### Your goal
Find how many lines in this data contain the string "among". Respond with only that number.

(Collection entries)
○ ○ ○ ○ ○

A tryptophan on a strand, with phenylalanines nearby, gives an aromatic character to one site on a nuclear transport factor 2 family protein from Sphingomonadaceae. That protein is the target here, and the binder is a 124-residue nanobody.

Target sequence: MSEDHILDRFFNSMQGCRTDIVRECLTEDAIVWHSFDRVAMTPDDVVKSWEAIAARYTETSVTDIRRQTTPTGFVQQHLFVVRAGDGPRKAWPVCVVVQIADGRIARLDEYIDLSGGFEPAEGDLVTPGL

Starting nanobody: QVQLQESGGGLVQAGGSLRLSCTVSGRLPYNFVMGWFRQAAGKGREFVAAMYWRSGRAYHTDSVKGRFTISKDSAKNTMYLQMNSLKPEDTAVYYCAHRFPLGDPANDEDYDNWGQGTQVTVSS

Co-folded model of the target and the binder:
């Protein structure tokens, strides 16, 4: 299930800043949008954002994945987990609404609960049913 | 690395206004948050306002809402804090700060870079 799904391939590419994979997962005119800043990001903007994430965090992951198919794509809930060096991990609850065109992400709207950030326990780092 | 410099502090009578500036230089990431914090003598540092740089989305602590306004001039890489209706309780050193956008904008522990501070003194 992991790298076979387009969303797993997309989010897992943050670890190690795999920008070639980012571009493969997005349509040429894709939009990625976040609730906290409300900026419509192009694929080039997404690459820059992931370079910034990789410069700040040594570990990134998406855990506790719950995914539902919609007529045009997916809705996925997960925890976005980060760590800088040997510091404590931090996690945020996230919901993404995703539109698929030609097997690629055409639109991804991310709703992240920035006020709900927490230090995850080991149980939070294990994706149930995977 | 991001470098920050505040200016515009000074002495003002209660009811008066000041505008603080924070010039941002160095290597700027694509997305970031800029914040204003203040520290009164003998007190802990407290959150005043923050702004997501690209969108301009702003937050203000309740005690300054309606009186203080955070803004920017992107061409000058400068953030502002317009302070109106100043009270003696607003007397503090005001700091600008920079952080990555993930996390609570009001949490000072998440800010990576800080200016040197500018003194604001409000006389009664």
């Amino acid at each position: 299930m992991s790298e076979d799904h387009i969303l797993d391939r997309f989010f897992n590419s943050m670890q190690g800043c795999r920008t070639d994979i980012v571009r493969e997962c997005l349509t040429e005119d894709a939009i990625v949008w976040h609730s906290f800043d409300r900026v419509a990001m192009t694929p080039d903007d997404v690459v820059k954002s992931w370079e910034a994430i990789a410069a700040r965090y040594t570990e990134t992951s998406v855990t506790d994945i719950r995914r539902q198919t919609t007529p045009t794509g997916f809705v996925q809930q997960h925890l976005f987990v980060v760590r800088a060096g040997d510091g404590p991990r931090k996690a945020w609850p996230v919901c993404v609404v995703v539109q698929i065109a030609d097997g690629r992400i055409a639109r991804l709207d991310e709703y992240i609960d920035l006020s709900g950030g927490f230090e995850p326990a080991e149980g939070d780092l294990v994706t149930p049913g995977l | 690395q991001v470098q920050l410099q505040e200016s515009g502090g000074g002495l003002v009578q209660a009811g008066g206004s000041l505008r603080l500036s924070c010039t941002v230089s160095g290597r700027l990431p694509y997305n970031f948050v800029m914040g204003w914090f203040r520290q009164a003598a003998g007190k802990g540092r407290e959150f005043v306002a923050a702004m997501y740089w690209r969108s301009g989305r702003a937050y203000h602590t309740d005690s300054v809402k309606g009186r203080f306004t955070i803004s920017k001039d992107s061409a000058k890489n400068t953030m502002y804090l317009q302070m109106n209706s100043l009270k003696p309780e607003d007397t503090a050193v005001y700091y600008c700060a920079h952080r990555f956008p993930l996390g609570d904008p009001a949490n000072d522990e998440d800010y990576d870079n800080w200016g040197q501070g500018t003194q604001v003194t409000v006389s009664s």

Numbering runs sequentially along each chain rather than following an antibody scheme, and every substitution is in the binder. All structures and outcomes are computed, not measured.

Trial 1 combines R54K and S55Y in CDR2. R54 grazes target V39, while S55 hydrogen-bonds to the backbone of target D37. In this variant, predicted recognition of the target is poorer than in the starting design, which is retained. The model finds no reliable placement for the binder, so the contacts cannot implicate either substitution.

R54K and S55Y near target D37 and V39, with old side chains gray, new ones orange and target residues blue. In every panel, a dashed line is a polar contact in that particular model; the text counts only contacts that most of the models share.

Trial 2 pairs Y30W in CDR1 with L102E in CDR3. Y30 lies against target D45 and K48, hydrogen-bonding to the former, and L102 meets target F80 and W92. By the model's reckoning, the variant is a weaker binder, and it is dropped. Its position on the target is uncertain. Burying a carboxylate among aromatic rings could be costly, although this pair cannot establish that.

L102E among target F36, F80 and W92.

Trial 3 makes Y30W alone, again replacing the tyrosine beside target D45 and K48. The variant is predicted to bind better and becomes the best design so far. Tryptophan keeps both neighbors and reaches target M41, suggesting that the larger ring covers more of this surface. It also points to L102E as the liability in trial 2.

○ ○ ○ ○ ○

### Solution for this task
2